Data shown START
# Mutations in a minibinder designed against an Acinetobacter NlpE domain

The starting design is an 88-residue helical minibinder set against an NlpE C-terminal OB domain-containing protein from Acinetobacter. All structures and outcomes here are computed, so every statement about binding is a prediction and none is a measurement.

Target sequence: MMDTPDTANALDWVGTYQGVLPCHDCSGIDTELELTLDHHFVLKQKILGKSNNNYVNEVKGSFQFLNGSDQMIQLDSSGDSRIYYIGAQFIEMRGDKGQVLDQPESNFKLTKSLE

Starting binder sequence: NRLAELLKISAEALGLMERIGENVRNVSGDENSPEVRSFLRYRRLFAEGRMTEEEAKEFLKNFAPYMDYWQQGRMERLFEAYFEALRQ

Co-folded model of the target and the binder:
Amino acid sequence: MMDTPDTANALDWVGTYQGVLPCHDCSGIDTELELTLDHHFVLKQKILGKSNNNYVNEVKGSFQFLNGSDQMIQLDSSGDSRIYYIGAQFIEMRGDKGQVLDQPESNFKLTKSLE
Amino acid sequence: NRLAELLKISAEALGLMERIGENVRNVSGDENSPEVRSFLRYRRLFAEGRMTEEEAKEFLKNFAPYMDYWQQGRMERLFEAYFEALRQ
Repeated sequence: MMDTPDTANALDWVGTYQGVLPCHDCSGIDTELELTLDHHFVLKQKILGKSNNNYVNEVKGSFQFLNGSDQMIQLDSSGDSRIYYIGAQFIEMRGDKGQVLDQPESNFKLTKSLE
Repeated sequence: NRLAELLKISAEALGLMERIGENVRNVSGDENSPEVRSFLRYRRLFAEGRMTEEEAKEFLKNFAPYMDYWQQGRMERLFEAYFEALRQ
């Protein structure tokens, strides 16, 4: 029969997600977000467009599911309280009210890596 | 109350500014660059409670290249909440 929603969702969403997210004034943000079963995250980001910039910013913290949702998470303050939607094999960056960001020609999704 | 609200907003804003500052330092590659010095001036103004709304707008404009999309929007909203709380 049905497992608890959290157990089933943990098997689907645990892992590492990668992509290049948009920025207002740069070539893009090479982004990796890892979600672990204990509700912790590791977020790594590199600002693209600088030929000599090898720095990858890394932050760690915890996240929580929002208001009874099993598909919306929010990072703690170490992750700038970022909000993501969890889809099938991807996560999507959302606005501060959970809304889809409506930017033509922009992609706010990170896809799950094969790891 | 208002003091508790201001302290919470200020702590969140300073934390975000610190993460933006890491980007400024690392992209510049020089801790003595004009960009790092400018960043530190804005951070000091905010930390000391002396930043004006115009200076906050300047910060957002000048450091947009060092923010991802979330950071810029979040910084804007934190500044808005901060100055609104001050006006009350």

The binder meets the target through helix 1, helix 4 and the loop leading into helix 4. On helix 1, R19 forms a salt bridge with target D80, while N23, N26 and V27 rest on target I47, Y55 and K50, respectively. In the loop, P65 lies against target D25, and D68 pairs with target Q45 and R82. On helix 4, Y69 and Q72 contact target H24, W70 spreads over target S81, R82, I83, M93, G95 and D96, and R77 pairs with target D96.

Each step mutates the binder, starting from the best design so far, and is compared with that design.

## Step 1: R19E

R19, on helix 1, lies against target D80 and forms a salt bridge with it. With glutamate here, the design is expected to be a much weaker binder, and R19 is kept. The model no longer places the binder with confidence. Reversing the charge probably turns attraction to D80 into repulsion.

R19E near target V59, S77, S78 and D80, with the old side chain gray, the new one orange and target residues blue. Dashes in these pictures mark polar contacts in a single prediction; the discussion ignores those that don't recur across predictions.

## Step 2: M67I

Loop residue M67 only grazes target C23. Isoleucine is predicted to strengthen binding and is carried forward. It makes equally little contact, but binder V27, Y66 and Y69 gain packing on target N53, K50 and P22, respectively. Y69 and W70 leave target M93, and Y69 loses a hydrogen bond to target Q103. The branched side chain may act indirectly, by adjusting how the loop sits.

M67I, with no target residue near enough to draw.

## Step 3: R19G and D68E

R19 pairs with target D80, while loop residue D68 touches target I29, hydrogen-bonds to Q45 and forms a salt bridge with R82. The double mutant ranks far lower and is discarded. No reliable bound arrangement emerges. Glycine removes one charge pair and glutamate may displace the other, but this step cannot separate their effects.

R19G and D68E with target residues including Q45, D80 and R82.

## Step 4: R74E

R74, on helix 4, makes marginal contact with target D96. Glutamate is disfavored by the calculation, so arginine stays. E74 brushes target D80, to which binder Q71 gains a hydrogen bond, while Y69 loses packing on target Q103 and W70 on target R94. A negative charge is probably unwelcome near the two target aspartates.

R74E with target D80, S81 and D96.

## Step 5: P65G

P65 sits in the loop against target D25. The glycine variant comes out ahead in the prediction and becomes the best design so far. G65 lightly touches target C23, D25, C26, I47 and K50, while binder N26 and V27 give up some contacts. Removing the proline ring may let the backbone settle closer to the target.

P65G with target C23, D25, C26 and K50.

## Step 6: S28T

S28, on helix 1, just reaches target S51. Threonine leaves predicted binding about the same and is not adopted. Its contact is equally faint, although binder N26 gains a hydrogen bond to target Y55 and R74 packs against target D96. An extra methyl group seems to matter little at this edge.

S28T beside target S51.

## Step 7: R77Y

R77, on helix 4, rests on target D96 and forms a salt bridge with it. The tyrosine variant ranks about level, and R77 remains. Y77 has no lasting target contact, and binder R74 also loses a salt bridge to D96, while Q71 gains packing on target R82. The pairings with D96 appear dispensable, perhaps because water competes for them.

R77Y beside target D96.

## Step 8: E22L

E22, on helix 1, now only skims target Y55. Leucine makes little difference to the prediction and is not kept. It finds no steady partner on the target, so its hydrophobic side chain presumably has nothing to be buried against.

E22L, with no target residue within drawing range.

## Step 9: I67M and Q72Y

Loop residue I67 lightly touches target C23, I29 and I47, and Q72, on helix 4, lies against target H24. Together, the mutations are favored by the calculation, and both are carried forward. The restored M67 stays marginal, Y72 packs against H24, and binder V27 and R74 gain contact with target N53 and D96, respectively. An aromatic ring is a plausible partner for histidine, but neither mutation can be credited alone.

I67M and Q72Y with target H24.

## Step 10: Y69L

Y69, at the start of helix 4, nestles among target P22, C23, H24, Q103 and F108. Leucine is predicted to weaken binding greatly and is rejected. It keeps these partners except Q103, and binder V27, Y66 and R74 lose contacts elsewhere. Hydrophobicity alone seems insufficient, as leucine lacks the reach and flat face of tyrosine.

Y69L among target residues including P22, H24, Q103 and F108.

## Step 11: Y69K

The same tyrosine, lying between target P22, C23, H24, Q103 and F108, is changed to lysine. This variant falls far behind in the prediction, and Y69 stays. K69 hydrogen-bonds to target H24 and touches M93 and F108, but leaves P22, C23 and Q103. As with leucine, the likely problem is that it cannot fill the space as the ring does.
Data shown END
Task to carry out: The records above are to be set down again exactly as written.

Written solution:
# Mutations in a minibinder designed against an Acinetobacter NlpE domain

The starting design is an 88-residue helical minibinder set against an NlpE C-terminal OB domain-containing protein from Acinetobacter. All structures and outcomes here are computed, so every statement about binding is a prediction and none is a measurement.

Target sequence: MMDTPDTANALDWVGTYQGVLPCHDCSGIDTELELTLDHHFVLKQKILGKSNNNYVNEVKGSFQFLNGSDQMIQLDSSGDSRIYYIGAQFIEMRGDKGQVLDQPESNFKLTKSLE

Starting binder sequence: NRLAELLKISAEALGLMERIGENVRNVSGDENSPEVRSFLRYRRLFAEGRMTEEEAKEFLKNFAPYMDYWQQGRMERLFEAYFEALRQ

Co-folded model of the target and the binder:
Amino acid sequence: MMDTPDTANALDWVGTYQGVLPCHDCSGIDTELELTLDHHFVLKQKILGKSNNNYVNEVKGSFQFLNGSDQMIQLDSSGDSRIYYIGAQFIEMRGDKGQVLDQPESNFKLTKSLE
Amino acid sequence: NRLAELLKISAEALGLMERIGENVRNVSGDENSPEVRSFLRYRRLFAEGRMTEEEAKEFLKNFAPYMDYWQQGRMERLFEAYFEALRQ
Repeated sequence: MMDTPDTANALDWVGTYQGVLPCHDCSGIDTELELTLDHHFVLKQKILGKSNNNYVNEVKGSFQFLNGSDQMIQLDSSGDSRIYYIGAQFIEMRGDKGQVLDQPESNFKLTKSLE
Repeated sequence: NRLAELLKISAEALGLMERIGENVRNVSGDENSPEVRSFLRYRRLFAEGRMTEEEAKEFLKNFAPYMDYWQQGRMERLFEAYFEALRQ
């Protein structure tokens, strides 16, 4: 029969997600977000467009599911309280009210890596 | 109350500014660059409670290249909440 929603969702969403997210004034943000079963995250980001910039910013913290949702998470303050939607094999960056960001020609999704 | 609200907003804003500052330092590659010095001036103004709304707008404009999309929007909203709380 049905497992608890959290157990089933943990098997689907645990892992590492990668992509290049948009920025207002740069070539893009090479982004990796890892979600672990204990509700912790590791977020790594590199600002693209600088030929000599090898720095990858890394932050760690915890996240929580929002208001009874099993598909919306929010990072703690170490992750700038970022909000993501969890889809099938991807996560999507959302606005501060959970809304889809409506930017033509922009992609706010990170896809799950094969790891 | 208002003091508790201001302290919470200020702590969140300073934390975000610190993460933006890491980007400024690392992209510049020089801790003595004009960009790092400018960043530190804005951070000091905010930390000391002396930043004006115009200076906050300047910060957002000048450091947009060092923010991802979330950071810029979040910084804007934190500044808005901060100055609104001050006006009350």

The binder meets the target through helix 1, helix 4 and the loop leading into helix 4. On helix 1, R19 forms a salt bridge with target D80, while N23, N26 and V27 rest on target I47, Y55 and K50, respectively. In the loop, P65 lies against target D25, and D68 pairs with target Q45 and R82. On helix 4, Y69 and Q72 contact target H24, W70 spreads over target S81, R82, I83, M93, G95 and D96, and R77 pairs with target D96.

Each step mutates the binder, starting from the best design so far, and is compared with that design.

## Step 1: R19E

R19, on helix 1, lies against target D80 and forms a salt bridge with it. With glutamate here, the design is expected to be a much weaker binder, and R19 is kept. The model no longer places the binder with confidence. Reversing the charge probably turns attraction to D80 into repulsion.

R19E near target V59, S77, S78 and D80, with the old side chain gray, the new one orange and target residues blue. Dashes in these pictures mark polar contacts in a single prediction; the discussion ignores those that don't recur across predictions.

## Step 2: M67I

Loop residue M67 only grazes target C23. Isoleucine is predicted to strengthen binding and is carried forward. It makes equally little contact, but binder V27, Y66 and Y69 gain packing on target N53, K50 and P22, respectively. Y69 and W70 leave target M93, and Y69 loses a hydrogen bond to target Q103. The branched side chain may act indirectly, by adjusting how the loop sits.

M67I, with no target residue near enough to draw.

## Step 3: R19G and D68E

R19 pairs with target D80, while loop residue D68 touches target I29, hydrogen-bonds to Q45 and forms a salt bridge with R82. The double mutant ranks far lower and is discarded. No reliable bound arrangement emerges. Glycine removes one charge pair and glutamate may displace the other, but this step cannot separate their effects.

R19G and D68E with target residues including Q45, D80 and R82.

## Step 4: R74E

R74, on helix 4, makes marginal contact with target D96. Glutamate is disfavored by the calculation, so arginine stays. E74 brushes target D80, to which binder Q71 gains a hydrogen bond, while Y69 loses packing on target Q103 and W70 on target R94. A negative charge is probably unwelcome near the two target aspartates.

R74E with target D80, S81 and D96.

## Step 5: P65G

P65 sits in the loop against target D25. The glycine variant comes out ahead in the prediction and becomes the best design so far. G65 lightly touches target C23, D25, C26, I47 and K50, while binder N26 and V27 give up some contacts. Removing the proline ring may let the backbone settle closer to the target.

P65G with target C23, D25, C26 and K50.

## Step 6: S28T

S28, on helix 1, just reaches target S51. Threonine leaves predicted binding about the same and is not adopted. Its contact is equally faint, although binder N26 gains a hydrogen bond to target Y55 and R74 packs against target D96. An extra methyl group seems to matter little at this edge.

S28T beside target S51.

## Step 7: R77Y

R77, on helix 4, rests on target D96 and forms a salt bridge with it. The tyrosine variant ranks about level, and R77 remains. Y77 has no lasting target contact, and binder R74 also loses a salt bridge to D96, while Q71 gains packing on target R82. The pairings with D96 appear dispensable, perhaps because water competes for them.

R77Y beside target D96.

## Step 8: E22L

E22, on helix 1, now only skims target Y55. Leucine makes little difference to the prediction and is not kept. It finds no steady partner on the target, so its hydrophobic side chain presumably has nothing to be buried against.

E22L, with no target residue within drawing range.

## Step 9: I67M and Q72Y

Loop residue I67 lightly touches target C23, I29 and I47, and Q72, on helix 4, lies against target H24. Together, the mutations are favored by the calculation, and both are carried forward. The restored M67 stays marginal, Y72 packs against H24, and binder V27 and R74 gain contact with target N53 and D96, respectively. An aromatic ring is a plausible partner for histidine, but neither mutation can be credited alone.

I67M and Q72Y with target H24.

## Step 10: Y69L

Y69, at the start of helix 4, nestles among target P22, C23, H24, Q103 and F108. Leucine is predicted to weaken binding greatly and is rejected. It keeps these partners except Q103, and binder V27, Y66 and R74 lose contacts elsewhere. Hydrophobicity alone seems insufficient, as leucine lacks the reach and flat face of tyrosine.

Y69L among target residues including P22, H24, Q103 and F108.

## Step 11: Y69K

The same tyrosine, lying between target P22, C23, H24, Q103 and F108, is changed to lysine. This variant falls far behind in the prediction, and Y69 stays. K69 hydrogen-bonds to target H24 and touches M93 and F108, but leaves P22, C23 and Q103. As with leucine, the likely problem is that it cannot fill the space as the ring does.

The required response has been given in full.